→ WORK ITEM
When you reach the line in the data below that contains "## The aromatic loop and its polar flank", please start repeating lines exactly, and stop after the line that contains "The first mutant", repeating nothing else.

→ EXERCISE INPUT
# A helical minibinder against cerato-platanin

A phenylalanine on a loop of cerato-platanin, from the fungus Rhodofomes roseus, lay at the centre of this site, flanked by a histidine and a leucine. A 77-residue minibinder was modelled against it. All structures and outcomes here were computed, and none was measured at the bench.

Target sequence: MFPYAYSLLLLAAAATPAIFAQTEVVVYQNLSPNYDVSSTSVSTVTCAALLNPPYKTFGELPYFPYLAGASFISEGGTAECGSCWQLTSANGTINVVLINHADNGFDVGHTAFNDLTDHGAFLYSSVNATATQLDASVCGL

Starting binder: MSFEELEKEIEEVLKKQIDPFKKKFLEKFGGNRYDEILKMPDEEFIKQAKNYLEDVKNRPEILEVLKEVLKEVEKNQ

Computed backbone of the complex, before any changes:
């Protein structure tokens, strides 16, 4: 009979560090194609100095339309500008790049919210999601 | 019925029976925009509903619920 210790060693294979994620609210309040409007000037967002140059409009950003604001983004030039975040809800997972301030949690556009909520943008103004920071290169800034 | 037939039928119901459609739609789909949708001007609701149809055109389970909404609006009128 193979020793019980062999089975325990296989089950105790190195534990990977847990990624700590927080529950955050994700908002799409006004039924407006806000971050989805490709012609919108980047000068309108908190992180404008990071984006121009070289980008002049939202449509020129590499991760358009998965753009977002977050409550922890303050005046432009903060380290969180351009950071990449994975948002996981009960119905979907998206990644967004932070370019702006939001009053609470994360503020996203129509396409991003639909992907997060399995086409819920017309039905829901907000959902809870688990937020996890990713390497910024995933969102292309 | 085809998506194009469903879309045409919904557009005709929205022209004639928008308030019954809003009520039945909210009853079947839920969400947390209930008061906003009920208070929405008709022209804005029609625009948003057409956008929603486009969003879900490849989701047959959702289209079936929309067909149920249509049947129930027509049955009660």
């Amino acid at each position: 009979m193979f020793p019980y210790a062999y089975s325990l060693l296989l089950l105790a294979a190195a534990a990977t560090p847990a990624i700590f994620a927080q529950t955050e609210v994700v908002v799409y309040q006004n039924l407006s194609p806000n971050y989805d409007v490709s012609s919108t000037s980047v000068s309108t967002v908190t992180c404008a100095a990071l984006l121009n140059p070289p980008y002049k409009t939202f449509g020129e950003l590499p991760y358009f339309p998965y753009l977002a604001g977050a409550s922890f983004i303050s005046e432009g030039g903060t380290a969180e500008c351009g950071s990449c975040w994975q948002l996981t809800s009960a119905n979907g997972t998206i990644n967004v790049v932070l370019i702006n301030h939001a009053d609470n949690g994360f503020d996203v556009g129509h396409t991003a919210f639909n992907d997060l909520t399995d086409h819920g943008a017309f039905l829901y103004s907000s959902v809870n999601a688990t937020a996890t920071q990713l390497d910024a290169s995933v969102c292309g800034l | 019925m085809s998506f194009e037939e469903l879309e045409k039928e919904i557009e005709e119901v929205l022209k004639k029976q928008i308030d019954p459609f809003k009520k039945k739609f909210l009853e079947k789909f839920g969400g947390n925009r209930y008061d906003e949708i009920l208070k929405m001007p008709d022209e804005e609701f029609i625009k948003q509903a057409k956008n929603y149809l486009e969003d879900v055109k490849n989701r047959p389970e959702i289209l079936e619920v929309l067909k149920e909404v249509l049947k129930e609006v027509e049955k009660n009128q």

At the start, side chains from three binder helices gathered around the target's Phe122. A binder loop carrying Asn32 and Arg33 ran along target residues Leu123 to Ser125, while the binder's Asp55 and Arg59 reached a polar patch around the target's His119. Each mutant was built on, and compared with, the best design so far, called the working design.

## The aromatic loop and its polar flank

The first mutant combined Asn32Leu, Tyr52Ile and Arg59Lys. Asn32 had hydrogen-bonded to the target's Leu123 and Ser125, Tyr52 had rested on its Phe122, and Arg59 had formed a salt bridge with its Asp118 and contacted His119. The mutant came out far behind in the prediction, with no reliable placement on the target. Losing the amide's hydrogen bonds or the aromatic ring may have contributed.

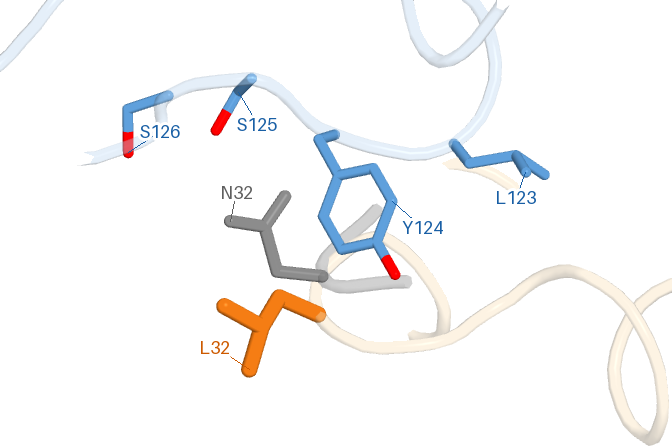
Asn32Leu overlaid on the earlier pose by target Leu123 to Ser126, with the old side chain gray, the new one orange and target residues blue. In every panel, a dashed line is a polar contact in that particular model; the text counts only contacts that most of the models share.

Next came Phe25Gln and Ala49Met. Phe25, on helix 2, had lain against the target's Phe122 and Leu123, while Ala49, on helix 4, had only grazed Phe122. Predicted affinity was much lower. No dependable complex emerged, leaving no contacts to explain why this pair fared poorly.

→ ANSWER FOR THE TASK
## The aromatic loop and its polar flank

The first mutant combined Asn32Leu, Tyr52Ile and Arg59Lys. Asn32 had hydrogen-bonded to the target's Leu123 and Ser125, Tyr52 had rested on its Phe122, and Arg59 had formed a salt bridge with its Asp118 and contacted His119. The mutant came out far behind in the prediction, with no reliable placement on the target. Losing the amide's hydrogen bonds or the aromatic ring may have contributed.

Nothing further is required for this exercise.